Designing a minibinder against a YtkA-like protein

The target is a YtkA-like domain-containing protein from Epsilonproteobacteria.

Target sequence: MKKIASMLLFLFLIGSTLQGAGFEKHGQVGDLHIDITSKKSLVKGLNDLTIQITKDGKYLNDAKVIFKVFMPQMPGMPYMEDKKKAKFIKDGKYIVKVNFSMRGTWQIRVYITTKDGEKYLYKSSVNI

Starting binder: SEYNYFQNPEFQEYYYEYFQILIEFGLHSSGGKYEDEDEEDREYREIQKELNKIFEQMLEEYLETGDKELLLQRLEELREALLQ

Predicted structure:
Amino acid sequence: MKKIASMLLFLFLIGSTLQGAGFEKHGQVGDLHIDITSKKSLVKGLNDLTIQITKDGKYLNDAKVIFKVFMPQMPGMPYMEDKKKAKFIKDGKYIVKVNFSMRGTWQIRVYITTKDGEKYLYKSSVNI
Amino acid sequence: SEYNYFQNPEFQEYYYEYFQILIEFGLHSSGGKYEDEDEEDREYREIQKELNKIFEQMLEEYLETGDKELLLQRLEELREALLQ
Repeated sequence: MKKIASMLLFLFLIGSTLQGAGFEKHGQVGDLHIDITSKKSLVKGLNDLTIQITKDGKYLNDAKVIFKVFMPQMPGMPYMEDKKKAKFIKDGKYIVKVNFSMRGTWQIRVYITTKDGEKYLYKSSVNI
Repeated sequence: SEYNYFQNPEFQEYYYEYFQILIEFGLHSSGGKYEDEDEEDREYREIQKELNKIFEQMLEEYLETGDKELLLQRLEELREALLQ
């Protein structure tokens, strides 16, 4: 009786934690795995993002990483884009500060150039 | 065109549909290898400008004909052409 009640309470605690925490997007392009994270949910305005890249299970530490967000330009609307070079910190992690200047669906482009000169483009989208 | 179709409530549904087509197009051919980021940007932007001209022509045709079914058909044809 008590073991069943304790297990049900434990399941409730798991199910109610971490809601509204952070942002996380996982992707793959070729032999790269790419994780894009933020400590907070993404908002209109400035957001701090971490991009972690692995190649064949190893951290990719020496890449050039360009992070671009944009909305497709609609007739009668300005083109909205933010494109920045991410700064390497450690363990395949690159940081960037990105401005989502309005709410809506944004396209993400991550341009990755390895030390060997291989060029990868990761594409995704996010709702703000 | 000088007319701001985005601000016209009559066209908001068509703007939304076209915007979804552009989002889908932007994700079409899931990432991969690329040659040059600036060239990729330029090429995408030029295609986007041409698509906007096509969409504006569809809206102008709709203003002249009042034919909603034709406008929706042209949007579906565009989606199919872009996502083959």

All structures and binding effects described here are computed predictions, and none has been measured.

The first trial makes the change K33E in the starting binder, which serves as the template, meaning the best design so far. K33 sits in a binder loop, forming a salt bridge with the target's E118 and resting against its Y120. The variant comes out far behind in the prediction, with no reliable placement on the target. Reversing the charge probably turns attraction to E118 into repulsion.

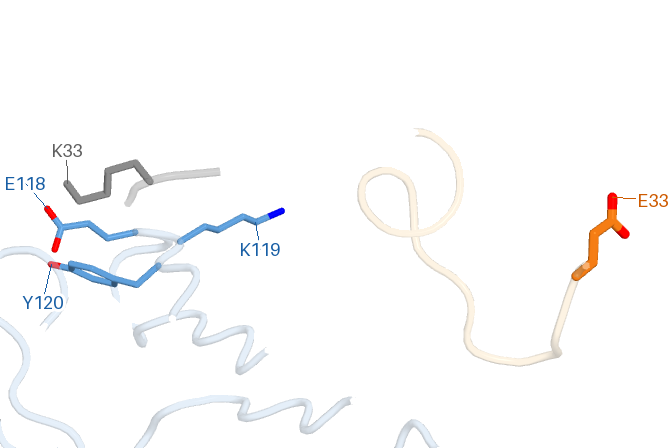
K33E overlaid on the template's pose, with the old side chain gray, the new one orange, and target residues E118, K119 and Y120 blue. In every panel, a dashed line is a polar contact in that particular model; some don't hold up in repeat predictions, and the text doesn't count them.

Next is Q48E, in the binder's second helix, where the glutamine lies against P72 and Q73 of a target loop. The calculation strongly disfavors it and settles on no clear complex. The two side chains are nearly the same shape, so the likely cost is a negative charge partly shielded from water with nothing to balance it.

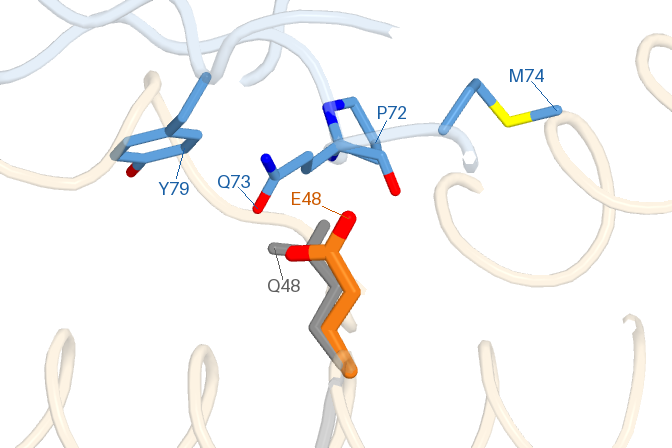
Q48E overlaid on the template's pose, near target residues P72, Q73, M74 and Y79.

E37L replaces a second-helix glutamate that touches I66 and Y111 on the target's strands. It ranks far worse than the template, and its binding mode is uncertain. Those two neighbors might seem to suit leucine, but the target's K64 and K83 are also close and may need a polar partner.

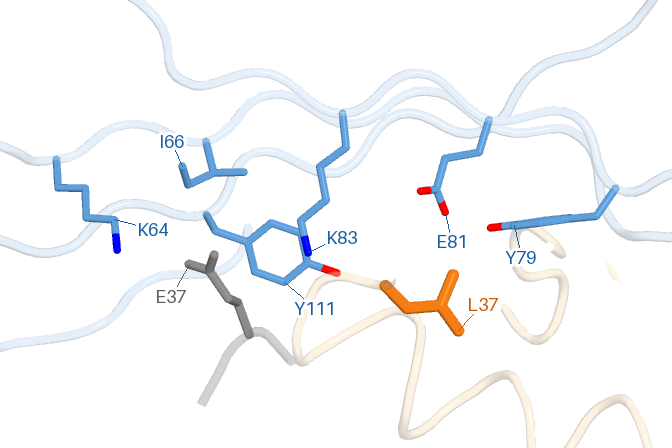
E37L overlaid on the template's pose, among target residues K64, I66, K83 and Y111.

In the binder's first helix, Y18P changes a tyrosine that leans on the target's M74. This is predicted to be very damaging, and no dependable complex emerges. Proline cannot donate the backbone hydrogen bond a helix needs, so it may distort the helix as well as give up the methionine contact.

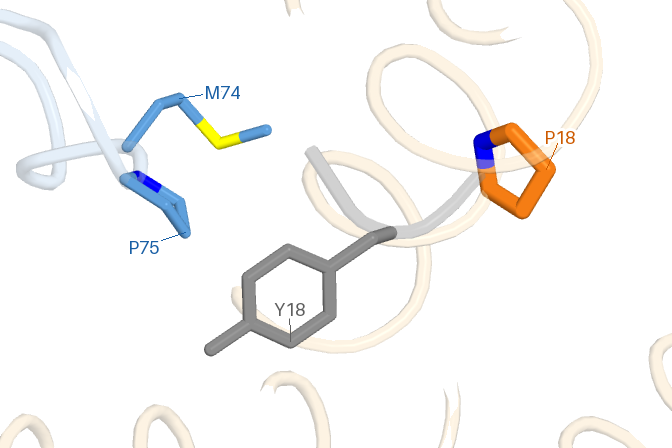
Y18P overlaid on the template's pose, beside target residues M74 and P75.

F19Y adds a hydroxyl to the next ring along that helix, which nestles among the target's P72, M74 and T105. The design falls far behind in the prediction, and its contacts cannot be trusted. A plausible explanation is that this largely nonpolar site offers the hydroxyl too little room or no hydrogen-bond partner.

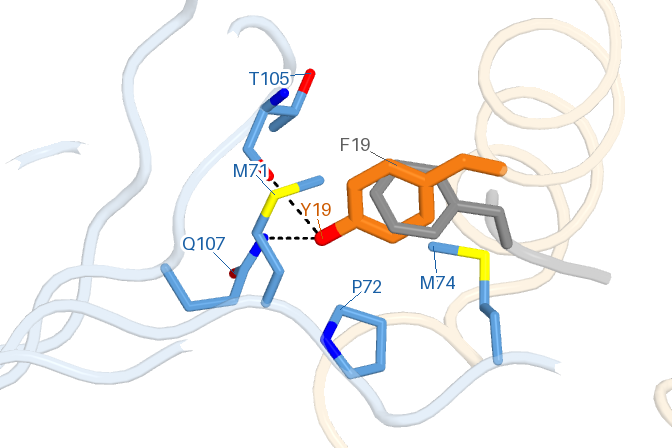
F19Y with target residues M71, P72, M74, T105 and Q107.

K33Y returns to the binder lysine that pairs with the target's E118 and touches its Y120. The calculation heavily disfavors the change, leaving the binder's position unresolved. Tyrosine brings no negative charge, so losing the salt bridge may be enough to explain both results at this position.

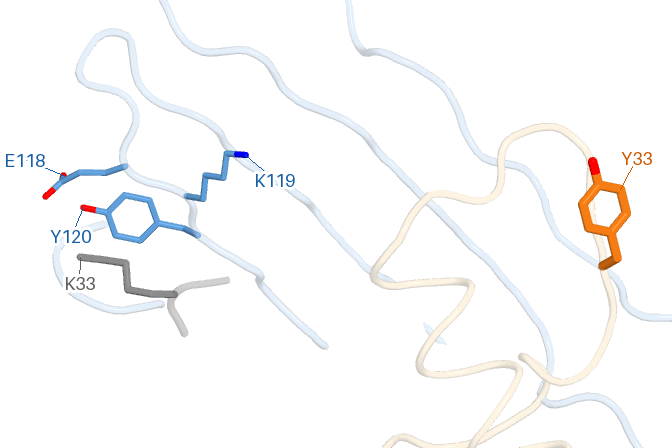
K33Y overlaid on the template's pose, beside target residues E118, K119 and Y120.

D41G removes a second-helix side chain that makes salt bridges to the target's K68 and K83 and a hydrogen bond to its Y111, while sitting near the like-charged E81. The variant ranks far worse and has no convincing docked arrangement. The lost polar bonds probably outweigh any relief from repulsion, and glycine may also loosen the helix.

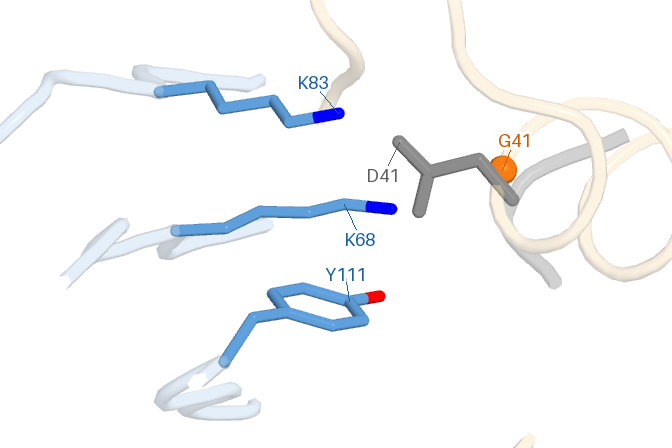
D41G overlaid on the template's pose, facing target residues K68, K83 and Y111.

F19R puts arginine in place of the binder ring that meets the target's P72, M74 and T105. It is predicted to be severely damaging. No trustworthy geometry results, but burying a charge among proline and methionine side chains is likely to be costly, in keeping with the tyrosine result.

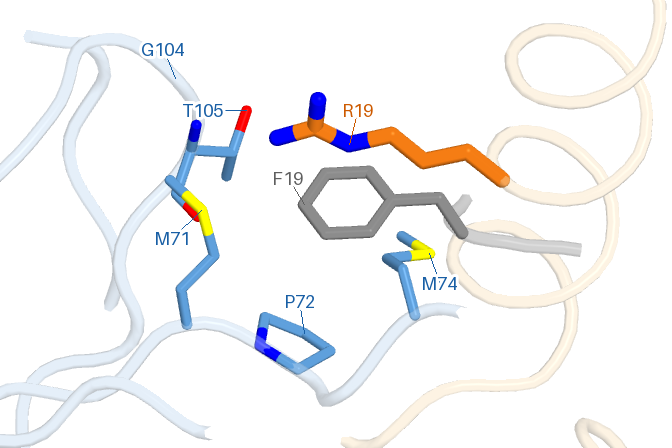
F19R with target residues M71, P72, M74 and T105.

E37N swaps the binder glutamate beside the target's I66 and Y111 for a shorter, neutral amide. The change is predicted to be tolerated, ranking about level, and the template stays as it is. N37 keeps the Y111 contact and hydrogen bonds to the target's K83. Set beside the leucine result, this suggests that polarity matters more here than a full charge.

____

*YOUR GOAL*
The stretch above running from the line with "F19Y with target" through the line with "K33Y overlaid on" is all you should copy, exactly, leaving out the pictures.

*RESPONSE AREA*
F19Y with target residues M71, P72, M74, T105 and Q107.

K33Y returns to the binder lysine that pairs with the target's E118 and touches its Y120. The calculation heavily disfavors the change, leaving the binder's position unresolved. Tyrosine brings no negative charge, so losing the salt bridge may be enough to explain both results at this position.

K33Y overlaid on the template's pose, beside target residues E118, K119 and Y120.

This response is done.